Big Thanks to Big Sky Technology (www.bigskytechnology.com) who pays for our meeting room rental every month and Tek-Systems (www.teksystems.com) who pays for our food each month! We appreciate your support!
DATE:
Tuesday - July 7th, 2009
LOCATION:
Wolf Law Building, Room #207
2450 Kittredge Loop Road
Boulder, CO 80309
6:00-7:00 PM Cappuccino
It's 2009 and all the late-1990's hype of the browser as a "rich application platform" is finally starting to materialize. All is not well, however: developing in Javascript is a chore, there are still significant differences between browsers, and creating the rich, desktop experience users are expecting is a difficult task. Enter Cappuccino: a new and exciting RIA framework that helps align the web development experience with that on the desktop and helps create fantastic user interfaces. In this talk, Johnny will explain why Cappuccino matters, what it looks like, how it works, and how to hook it up with your existing Java services.About Johnny Wey
Johnny Wey has been working with computers and software development for money since he wrote his first for-profit C++ program at 14. Since then, he has worked with sorts of frameworks and platforms to solve a myriad of problems. Currently, he works as an engineer in the telecom domain using the latest and greatest tools in the open-source Java world.
7:00-7:30 PM: Pizza and Sodas compliments of Tek-Systems
7:30-9:00 PM: Android Platform Development
Despite the juggernaut that is the iPhone, the Android platform is making a splash in the mobile space.

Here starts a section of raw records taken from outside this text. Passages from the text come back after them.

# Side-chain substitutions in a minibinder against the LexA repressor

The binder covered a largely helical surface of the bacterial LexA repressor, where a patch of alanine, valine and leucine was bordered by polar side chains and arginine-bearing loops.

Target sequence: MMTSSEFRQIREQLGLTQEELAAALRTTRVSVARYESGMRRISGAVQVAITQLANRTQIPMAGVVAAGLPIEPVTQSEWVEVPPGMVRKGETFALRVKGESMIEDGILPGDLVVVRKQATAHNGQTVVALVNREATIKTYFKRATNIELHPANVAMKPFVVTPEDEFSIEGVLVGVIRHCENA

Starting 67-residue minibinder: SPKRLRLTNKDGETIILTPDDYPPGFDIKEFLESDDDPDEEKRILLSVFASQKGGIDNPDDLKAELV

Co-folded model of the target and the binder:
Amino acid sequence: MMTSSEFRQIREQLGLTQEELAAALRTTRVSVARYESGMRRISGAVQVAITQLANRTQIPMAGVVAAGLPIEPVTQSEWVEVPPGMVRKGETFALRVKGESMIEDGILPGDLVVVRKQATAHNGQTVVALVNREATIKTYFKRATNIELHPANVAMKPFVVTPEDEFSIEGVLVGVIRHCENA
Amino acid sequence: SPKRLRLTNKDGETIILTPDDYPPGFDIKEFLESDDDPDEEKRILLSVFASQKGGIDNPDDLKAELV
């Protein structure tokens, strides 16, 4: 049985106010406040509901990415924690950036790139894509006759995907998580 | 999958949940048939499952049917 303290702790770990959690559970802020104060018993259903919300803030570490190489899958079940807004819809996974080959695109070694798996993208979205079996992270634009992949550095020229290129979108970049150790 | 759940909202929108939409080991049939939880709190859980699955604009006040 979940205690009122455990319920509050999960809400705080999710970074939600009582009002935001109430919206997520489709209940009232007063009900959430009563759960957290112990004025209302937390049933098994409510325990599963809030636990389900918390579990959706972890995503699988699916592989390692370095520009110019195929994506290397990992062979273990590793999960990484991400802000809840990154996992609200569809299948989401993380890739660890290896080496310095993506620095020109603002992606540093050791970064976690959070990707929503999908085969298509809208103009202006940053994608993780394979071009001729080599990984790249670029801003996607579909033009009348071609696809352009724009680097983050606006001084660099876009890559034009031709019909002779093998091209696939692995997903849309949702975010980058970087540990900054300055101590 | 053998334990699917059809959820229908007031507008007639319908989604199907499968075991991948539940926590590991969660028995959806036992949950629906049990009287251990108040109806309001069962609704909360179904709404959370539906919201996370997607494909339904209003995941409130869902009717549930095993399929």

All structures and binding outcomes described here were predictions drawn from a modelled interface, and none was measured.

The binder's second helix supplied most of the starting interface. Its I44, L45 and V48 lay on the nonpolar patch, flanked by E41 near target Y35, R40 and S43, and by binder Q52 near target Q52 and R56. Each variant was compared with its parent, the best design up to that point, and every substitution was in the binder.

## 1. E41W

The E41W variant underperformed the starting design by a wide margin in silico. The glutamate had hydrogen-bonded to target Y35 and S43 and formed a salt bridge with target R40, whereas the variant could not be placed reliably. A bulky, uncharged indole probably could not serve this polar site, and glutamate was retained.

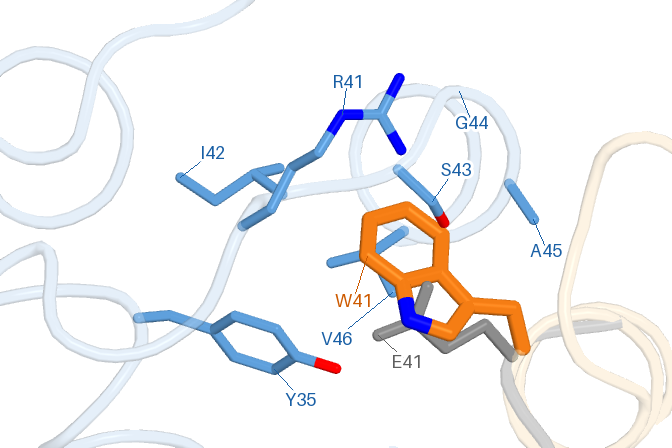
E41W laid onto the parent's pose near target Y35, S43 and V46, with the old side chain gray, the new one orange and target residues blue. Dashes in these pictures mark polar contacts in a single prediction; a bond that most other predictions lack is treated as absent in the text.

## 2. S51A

I'll give context around how we got here, what the phone is built on, how it's like Java development and how it's different. I'll go over the tooling, some high level concepts around development, deployment and publishing your application to the world.
About Demian Neidetcher
Demian Neidetcher has been writing software primarily with Java in the telecom domain for over 10 years. He's currently an architect and scrum master for a small team doing VoIP but still manages to write code 95% of the time. He's been a fan of open source ever since hacking with Python on a 486 running SlackWare.